四个暴徒面面相觑一会儿,才说:“你说说看,要是敢耍我们,你等会儿说的话就是在这个世界上的最后一句话了。”
“你们让这个男孩的妈妈出去,告诉警察,把你们需要的车开进来。”他微微偏头,将脸朝向人群中流泪最凶的那个女人,又说,“普通的商务车不行,最好是运钞车之类的,让这男孩的妈妈开车,你们继续挟持男孩和我,一起上车走。”
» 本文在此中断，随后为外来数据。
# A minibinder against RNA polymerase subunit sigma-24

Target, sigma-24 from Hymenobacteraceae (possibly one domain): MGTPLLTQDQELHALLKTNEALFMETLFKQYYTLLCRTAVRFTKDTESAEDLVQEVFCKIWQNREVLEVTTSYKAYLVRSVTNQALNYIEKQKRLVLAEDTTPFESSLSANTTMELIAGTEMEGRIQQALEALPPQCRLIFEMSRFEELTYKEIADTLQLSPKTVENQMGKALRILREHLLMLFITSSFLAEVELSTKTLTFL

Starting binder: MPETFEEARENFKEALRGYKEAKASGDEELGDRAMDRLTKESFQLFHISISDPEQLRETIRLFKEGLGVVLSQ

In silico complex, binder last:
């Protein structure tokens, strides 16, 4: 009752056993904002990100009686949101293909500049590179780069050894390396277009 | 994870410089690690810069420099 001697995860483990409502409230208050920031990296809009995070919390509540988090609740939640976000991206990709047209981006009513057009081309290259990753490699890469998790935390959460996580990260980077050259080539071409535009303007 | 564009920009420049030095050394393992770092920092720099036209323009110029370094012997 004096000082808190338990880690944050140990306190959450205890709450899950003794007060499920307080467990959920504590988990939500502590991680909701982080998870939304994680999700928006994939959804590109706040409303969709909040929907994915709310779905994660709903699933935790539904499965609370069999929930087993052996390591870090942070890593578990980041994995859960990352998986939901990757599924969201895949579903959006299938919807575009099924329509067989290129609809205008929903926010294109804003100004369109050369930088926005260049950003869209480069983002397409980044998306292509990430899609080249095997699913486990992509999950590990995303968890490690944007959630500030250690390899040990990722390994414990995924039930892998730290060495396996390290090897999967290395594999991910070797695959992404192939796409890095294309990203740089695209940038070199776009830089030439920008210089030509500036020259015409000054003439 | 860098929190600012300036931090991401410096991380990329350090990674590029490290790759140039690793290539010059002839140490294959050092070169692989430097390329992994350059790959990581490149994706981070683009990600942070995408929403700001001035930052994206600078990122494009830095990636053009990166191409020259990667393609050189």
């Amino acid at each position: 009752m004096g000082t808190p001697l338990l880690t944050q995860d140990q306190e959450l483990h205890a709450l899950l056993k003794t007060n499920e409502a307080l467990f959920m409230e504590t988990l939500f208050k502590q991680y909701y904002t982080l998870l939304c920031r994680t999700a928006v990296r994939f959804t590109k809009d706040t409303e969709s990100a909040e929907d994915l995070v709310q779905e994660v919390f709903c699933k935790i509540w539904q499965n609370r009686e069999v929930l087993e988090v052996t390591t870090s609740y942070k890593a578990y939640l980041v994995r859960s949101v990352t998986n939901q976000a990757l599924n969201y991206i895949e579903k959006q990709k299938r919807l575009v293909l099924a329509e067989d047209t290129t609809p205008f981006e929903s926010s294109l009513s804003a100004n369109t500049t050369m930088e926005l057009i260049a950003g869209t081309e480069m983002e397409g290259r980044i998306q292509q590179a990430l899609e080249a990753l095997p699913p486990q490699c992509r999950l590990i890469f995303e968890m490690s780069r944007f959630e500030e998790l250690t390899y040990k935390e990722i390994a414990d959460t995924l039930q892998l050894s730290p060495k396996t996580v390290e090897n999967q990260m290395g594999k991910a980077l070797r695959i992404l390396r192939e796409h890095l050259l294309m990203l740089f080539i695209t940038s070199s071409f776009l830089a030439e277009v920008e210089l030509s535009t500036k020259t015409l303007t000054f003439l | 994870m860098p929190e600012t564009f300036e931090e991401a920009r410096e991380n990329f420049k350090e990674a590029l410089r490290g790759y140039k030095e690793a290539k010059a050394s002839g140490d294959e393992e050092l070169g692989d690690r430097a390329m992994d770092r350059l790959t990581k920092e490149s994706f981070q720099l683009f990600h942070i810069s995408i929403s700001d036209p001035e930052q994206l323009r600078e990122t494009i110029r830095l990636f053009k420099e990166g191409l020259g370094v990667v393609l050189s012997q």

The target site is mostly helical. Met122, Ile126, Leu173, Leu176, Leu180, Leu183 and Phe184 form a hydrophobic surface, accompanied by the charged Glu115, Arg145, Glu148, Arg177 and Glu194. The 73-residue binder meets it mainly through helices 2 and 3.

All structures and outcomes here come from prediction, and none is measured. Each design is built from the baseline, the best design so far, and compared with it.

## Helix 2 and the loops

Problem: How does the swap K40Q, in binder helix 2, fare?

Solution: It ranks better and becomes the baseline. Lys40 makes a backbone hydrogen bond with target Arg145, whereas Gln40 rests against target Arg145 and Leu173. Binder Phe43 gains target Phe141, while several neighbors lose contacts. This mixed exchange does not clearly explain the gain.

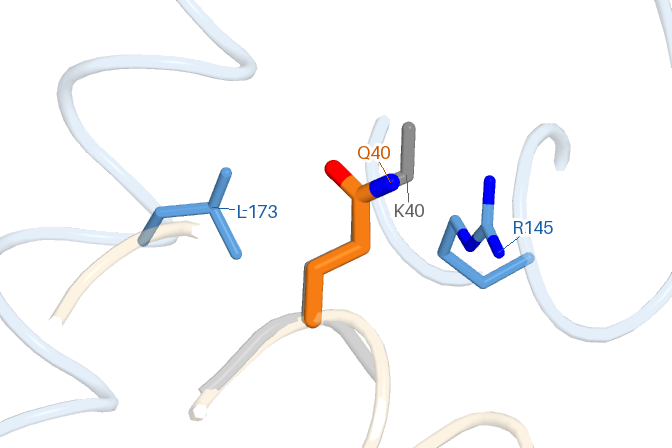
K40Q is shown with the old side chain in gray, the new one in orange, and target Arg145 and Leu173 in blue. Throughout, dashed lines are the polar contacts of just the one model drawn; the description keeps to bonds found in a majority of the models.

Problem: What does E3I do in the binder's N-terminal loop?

红头罩听到耳机里传来几个轻微抽气声。呵,所以他现在是在现场直播?
“头罩,阻止他继续说下去,阿加雷斯·贝利尔有自杀倾向,他这么说有可能是想要牺牲自己救出这些人质!”
“你怎么知道的?要不是你说这人是庄园的客人,我都怀疑他跟劫匪是一伙儿的了。”没等红头罩说话,通讯器里就传来搅局者的声音。
哈,真是英雄所见略同,红头罩也是这么想的。
能在这么短的时间内想出这种逃脱方案,可以说是又恶毒,又细心,简直就是天生坏种。
“你怎么能肯定外面的狙击手不会杀掉这女的再抓我们?”劫匪们明显心动了,连掐着阿加雷斯肩膀的手都放松了些。
“她出去喊话的时候,让她说清楚,你们挟持了她的孩子。外面有记者,警察不敢在媒体的眼皮子底下,为了抓你们,枪杀一个被胁迫的可怜母亲。”阿加雷斯冷静的说。
红头罩深深看了阿加雷斯一眼,冷笑一声,说:“崽种,我记住你了。”
“他真的是韦恩庄园的客人?别是弄错了吧?”搅局者在通讯里轻声说。
但红头罩的反应很好的取悦了劫匪们,也打消了他们最后一丝顾虑,立刻有个暴徒用枪指了指女人:“你出去,按他说的做!敢有别的心思,你的崽子就别想活了。”
说着,他使劲掐了掐手里的男孩,呵斥道:“给我大声哭!让外面那些条子都听到你的哭声!”
男孩又痛又怕,果然放声大哭起来,一边哭一边大声叫着妈妈。
男孩的妈妈心痛极了,她强忍着恐惧狠狠擦了把眼泪,用仇恨的眼光剜了阿加雷斯一眼:“你会下地狱的!”
她厉声诅咒道。
阿加雷斯冲她礼貌的微微一笑,他和蔼的笑容配上那张半染着血的脸,格外具有反派气质。
女人为了自己的孩子,顺从的走到门口,向外面的警察说出了劫匪的要求,同时也按照阿加雷斯说的那样,说明了自己的困境。她果然看到不远处的警戒线那里,不停的有闪光灯此起彼伏的闪烁。
15分钟后,一位警员将从安保公司借调来的运钞车开进了银行。
在等车的空档期里,四个劫匪商量了一下,反正这次已经偏离了原先速战速决的“一分钟计划”,索性再次进入银行柜台,将里面的钱扫荡了个干净。
等车来了后,劫匪们继续控制着人质抵挡红头罩的监视,先将钱袋子扔上车,又甩给男孩妈妈一个对讲机,让她去开车,最后用枪抵着男孩和阿加雷斯一起上了车。
“等一下。”阿加雷斯在上车前再次发声。
这群劫匪们看到车已经有些等不及了,非常不耐烦的说:“又怎么了?警告你别耍花招!”